**EXERCISE DIRECTIONS:**
Across the records below, how many lines include the string "keeps"? State the number and nothing more.

------

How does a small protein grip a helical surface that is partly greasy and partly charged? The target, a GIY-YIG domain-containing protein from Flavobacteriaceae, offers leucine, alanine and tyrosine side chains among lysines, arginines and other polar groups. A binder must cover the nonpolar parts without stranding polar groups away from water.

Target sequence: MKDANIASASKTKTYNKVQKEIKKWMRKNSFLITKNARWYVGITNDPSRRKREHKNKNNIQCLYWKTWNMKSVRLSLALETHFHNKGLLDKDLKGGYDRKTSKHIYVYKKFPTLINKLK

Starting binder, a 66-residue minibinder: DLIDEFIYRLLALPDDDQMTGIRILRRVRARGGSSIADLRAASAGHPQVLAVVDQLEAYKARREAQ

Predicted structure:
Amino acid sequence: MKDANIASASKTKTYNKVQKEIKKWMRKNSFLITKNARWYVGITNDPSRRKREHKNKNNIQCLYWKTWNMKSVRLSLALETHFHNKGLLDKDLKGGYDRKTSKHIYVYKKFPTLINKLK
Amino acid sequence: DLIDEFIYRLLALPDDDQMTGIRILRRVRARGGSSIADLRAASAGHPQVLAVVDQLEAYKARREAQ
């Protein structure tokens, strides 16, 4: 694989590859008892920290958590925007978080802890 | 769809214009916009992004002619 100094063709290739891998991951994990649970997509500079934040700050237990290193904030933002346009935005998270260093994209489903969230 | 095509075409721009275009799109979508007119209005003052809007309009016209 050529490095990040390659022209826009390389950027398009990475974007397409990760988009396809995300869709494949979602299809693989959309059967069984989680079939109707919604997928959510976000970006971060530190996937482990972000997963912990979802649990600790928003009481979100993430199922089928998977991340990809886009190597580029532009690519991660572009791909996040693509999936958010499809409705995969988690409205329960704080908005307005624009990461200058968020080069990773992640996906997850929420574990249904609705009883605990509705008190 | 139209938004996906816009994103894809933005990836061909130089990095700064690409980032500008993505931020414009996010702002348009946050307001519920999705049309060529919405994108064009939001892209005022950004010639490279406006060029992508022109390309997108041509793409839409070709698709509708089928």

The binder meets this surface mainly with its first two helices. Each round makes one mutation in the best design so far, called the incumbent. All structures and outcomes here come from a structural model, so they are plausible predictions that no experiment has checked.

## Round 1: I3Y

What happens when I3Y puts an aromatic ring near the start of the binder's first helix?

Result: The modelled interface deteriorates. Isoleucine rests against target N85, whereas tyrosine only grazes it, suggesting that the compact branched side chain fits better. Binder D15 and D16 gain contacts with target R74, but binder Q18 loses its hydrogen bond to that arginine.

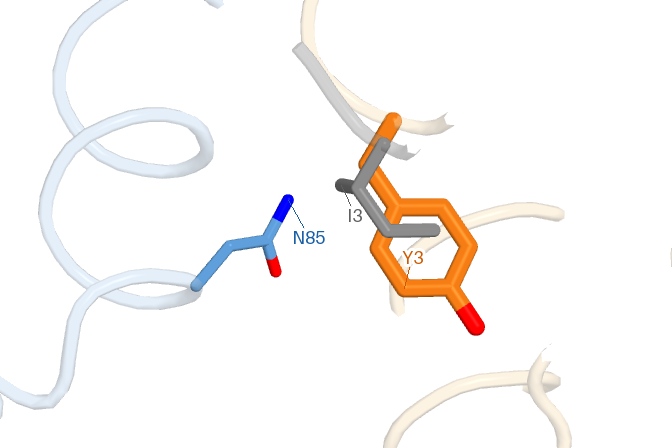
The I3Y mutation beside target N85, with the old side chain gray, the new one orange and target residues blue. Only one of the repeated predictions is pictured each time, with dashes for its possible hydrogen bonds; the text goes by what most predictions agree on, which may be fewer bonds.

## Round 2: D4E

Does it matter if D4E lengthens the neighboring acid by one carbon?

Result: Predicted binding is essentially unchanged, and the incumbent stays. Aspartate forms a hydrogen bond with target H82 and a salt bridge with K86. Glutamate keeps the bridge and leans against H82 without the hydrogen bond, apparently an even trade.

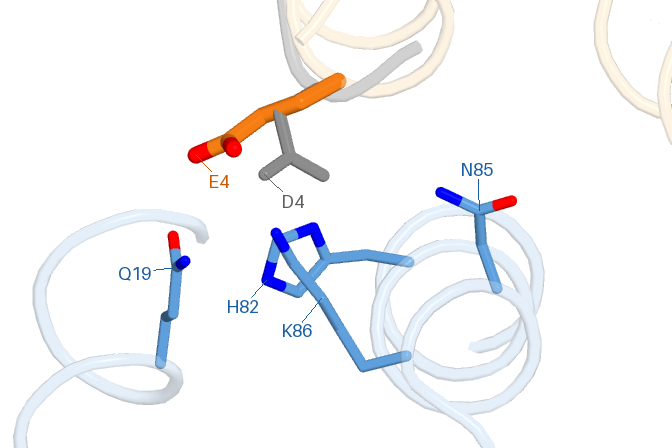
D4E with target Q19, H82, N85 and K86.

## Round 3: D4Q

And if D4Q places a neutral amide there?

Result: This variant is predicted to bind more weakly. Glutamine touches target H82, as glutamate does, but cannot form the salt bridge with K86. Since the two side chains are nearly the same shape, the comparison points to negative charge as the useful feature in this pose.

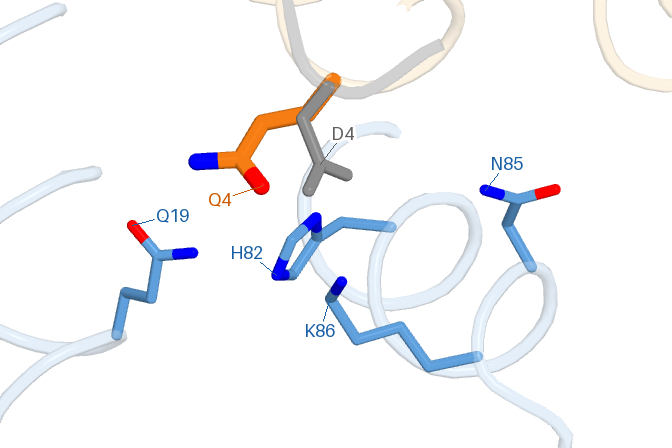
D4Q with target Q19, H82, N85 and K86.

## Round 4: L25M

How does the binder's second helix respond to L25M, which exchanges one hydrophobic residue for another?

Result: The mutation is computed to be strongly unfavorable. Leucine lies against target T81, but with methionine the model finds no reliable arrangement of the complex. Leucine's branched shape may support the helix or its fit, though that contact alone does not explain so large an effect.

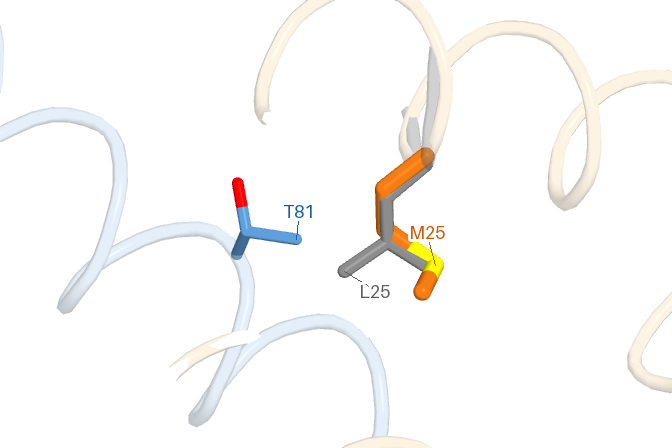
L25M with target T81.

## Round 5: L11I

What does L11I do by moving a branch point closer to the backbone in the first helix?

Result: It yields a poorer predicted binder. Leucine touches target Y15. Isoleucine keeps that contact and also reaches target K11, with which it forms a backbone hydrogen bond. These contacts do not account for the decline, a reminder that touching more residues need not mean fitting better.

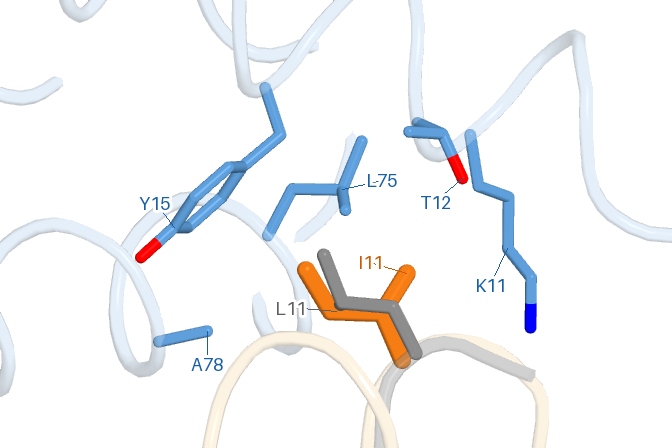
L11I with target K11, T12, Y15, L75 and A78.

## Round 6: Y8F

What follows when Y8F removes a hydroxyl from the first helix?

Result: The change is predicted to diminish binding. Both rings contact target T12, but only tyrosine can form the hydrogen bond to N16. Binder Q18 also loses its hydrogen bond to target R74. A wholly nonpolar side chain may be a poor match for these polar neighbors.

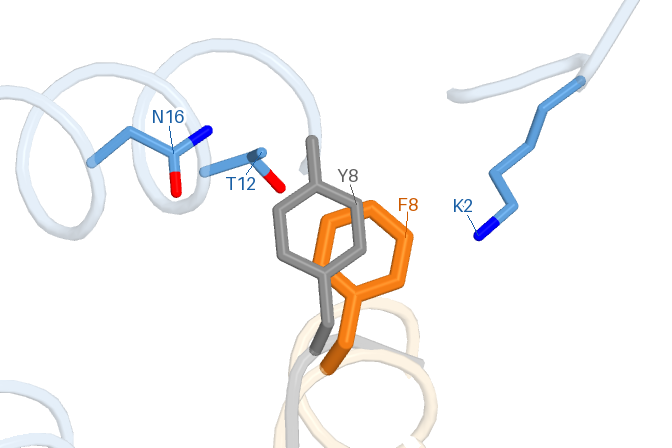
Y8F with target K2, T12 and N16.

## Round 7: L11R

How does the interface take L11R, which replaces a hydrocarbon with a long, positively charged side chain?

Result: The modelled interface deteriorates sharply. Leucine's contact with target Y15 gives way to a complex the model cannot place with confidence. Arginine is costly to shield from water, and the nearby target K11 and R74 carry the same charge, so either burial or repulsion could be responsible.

------

**REPLY:**
2